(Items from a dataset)
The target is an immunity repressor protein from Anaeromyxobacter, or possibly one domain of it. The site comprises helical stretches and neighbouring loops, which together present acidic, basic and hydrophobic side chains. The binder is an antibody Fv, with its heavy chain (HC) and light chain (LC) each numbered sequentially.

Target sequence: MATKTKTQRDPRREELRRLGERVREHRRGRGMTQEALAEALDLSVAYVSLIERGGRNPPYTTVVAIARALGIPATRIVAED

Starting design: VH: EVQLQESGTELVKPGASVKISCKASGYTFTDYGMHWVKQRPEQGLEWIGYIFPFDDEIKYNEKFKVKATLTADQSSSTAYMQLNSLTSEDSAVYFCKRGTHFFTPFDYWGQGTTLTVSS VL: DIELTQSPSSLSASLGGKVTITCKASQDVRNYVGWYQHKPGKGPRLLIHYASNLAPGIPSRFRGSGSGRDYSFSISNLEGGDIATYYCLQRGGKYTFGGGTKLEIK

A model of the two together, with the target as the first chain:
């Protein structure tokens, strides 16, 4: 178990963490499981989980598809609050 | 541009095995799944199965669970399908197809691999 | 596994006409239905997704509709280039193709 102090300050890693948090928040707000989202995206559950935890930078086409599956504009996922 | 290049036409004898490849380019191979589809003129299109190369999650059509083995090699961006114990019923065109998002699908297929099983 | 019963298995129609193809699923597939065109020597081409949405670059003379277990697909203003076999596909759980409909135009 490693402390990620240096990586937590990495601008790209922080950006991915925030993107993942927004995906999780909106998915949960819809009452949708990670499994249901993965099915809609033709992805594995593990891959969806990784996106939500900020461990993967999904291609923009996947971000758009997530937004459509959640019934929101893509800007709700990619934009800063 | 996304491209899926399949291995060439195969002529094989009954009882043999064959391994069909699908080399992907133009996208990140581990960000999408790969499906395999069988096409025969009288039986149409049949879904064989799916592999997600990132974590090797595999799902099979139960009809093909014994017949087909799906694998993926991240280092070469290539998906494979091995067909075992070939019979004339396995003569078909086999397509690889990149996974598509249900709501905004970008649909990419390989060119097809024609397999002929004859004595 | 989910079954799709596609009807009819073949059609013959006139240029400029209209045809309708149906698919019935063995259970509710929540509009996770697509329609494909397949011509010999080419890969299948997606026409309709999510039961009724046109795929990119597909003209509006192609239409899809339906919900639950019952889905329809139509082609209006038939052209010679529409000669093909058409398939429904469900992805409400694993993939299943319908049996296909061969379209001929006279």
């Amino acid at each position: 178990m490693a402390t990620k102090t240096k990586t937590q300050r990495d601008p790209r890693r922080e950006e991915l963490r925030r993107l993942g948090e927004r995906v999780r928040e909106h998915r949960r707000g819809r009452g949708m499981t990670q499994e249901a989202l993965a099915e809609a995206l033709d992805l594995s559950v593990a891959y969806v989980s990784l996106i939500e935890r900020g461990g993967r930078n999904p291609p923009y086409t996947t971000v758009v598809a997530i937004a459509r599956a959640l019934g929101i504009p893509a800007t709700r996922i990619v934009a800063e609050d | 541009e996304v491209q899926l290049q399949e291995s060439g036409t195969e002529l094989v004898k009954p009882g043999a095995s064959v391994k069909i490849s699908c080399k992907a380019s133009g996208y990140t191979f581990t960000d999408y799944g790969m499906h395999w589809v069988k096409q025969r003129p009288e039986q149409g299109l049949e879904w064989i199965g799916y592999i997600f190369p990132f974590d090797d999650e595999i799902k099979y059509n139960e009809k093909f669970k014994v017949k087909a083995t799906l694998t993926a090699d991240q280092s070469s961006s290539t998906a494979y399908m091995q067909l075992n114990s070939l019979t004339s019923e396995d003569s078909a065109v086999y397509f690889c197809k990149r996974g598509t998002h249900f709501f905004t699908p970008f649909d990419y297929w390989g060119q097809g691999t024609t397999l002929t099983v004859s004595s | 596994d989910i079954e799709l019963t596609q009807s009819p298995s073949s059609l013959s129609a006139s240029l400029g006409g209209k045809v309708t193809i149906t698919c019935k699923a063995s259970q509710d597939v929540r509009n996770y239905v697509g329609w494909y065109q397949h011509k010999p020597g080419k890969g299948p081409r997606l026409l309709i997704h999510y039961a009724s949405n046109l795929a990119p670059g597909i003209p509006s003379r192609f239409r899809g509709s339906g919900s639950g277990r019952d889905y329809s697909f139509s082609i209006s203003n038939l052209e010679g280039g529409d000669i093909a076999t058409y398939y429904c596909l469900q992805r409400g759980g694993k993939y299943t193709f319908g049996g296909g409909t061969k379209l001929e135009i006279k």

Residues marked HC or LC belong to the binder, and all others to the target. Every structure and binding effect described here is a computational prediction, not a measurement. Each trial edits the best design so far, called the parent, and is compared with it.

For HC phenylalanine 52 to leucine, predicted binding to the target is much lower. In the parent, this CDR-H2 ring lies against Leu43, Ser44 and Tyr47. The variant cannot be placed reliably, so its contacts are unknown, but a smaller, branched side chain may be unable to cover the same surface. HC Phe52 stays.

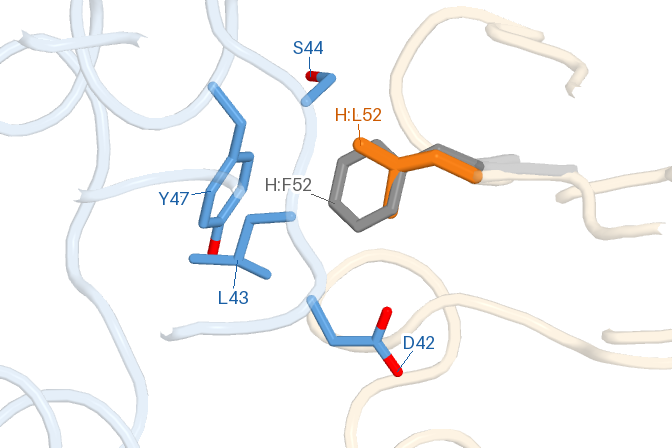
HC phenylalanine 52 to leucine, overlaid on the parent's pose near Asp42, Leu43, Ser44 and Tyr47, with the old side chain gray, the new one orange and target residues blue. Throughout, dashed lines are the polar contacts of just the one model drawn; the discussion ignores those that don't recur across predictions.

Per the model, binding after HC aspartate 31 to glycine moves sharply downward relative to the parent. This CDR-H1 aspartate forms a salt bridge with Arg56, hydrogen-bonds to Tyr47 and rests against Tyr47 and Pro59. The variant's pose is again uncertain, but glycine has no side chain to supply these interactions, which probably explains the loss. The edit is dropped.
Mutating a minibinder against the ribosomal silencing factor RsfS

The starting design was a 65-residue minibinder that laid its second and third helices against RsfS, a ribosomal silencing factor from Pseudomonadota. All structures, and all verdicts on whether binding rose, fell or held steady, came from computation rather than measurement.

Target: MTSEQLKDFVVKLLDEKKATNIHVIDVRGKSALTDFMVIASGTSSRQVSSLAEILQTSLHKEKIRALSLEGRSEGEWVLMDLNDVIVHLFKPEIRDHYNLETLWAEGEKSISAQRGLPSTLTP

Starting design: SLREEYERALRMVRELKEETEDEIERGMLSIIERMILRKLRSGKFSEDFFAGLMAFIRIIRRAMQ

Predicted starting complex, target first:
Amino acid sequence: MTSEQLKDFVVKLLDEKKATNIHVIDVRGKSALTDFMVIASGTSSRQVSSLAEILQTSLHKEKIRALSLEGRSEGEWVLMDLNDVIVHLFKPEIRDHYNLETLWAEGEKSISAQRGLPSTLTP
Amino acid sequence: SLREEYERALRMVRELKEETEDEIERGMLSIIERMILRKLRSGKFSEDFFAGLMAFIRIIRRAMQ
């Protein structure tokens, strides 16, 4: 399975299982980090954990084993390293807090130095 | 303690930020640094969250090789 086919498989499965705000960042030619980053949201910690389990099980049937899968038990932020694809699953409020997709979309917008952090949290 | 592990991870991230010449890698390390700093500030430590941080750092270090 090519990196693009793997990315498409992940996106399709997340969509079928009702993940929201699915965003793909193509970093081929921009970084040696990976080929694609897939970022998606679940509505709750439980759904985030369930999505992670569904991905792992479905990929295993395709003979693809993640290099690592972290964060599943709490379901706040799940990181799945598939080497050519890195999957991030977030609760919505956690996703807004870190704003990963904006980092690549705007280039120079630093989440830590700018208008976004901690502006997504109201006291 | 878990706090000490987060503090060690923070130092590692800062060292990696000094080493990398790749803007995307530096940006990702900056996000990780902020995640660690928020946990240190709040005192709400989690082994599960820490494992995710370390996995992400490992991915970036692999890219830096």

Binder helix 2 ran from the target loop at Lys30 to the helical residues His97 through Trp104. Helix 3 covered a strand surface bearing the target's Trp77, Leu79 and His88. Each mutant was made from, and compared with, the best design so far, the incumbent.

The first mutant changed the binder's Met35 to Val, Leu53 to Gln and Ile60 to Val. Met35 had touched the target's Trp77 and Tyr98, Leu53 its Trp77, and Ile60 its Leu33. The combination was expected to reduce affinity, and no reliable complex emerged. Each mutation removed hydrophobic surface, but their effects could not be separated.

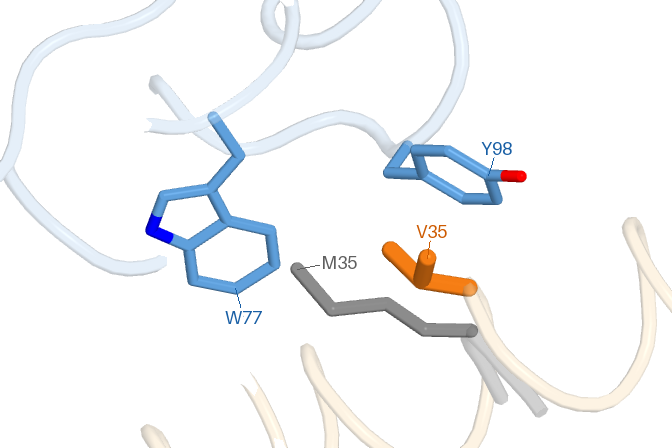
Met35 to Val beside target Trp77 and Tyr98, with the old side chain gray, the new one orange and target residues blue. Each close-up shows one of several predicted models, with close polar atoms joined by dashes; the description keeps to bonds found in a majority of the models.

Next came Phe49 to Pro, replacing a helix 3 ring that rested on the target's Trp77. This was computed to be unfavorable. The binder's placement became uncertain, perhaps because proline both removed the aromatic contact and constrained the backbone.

- **Aim of the task**:
Within the entries above, find each line where "best" appears; copy every one.

- **Answer space**:
Residues marked HC or LC belong to the binder, and all others to the target. Every structure and binding effect described here is a computational prediction, not a measurement. Each trial edits the best design so far, called the parent, and is compared with it.
Binder helix 2 ran from the target loop at Lys30 to the helical residues His97 through Trp104. Helix 3 covered a strand surface bearing the target's Trp77, Leu79 and His88. Each mutant was made from, and compared with, the best design so far, the incumbent.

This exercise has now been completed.